What this task involves » Reduce the material below to its lines containing "User".

Extracted entries »
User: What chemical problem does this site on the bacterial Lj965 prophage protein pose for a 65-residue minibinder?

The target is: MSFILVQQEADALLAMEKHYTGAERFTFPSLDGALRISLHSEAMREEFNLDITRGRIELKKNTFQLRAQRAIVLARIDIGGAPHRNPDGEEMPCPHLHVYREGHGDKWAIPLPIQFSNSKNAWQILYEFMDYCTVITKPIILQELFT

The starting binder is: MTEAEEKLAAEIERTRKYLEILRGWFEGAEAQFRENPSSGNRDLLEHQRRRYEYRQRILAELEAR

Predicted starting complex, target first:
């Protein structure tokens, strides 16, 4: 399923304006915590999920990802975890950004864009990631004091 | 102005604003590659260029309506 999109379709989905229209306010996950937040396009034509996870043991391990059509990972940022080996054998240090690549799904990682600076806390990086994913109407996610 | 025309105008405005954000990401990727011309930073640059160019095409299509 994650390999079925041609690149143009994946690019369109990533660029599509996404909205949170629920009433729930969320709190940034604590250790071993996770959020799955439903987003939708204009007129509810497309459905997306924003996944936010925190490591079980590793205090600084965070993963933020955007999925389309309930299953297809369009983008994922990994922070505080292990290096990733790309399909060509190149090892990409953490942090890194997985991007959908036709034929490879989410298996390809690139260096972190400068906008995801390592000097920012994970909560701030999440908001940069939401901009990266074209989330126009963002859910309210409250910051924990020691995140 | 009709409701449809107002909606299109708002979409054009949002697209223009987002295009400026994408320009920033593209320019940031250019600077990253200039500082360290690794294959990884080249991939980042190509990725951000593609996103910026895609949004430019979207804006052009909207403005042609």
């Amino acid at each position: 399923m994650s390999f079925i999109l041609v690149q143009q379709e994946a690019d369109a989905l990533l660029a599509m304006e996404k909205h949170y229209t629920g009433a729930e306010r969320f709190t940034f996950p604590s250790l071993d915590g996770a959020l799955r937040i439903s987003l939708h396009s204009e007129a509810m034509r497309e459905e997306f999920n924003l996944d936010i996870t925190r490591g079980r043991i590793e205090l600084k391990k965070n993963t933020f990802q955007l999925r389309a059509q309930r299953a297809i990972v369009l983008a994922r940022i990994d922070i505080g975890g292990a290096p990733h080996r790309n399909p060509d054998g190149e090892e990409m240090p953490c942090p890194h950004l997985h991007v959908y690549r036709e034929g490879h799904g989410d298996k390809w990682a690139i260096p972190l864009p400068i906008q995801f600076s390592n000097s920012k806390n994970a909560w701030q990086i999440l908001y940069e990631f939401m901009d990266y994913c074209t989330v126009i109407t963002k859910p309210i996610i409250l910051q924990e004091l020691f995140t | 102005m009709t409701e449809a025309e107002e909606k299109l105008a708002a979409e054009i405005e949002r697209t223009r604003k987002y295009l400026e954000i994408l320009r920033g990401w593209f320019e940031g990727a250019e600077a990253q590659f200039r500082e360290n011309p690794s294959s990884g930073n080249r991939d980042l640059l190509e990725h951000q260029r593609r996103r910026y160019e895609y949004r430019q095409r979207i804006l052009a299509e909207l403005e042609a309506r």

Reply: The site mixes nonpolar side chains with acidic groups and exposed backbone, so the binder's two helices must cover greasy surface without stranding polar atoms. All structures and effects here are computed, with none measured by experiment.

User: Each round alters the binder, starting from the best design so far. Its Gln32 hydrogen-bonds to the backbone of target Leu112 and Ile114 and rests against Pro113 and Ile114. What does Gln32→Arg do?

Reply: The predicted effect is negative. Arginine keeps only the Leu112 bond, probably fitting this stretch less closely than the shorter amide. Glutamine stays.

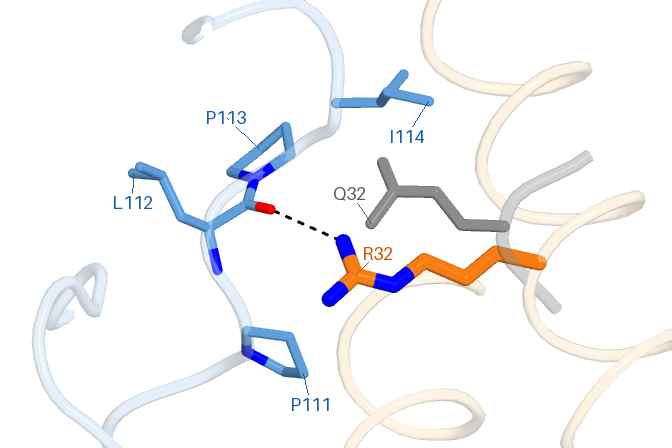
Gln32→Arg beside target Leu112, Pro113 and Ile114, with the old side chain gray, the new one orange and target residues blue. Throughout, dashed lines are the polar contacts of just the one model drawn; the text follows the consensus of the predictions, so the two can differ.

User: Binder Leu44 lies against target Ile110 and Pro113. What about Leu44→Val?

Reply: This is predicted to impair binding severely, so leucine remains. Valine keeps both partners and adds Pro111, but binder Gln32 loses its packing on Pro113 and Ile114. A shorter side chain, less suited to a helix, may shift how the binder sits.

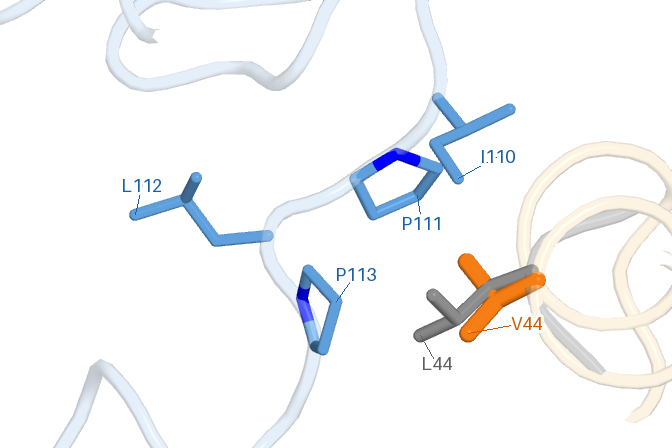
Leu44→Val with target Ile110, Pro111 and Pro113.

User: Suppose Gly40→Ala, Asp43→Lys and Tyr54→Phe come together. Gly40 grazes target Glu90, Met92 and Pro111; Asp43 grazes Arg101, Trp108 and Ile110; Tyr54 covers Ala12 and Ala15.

Problem solution »
User: What chemical problem does this site on the bacterial Lj965 prophage protein pose for a 65-residue minibinder?
User: Each round alters the binder, starting from the best design so far. Its Gln32 hydrogen-bonds to the backbone of target Leu112 and Ile114 and rests against Pro113 and Ile114. What does Gln32→Arg do?
User: Binder Leu44 lies against target Ile110 and Pro113. What about Leu44→Val?
User: Suppose Gly40→Ala, Asp43→Lys and Tyr54→Phe come together. Gly40 grazes target Glu90, Met92 and Pro111; Asp43 grazes Arg101, Trp108 and Ile110; Tyr54 covers Ala12 and Ala15.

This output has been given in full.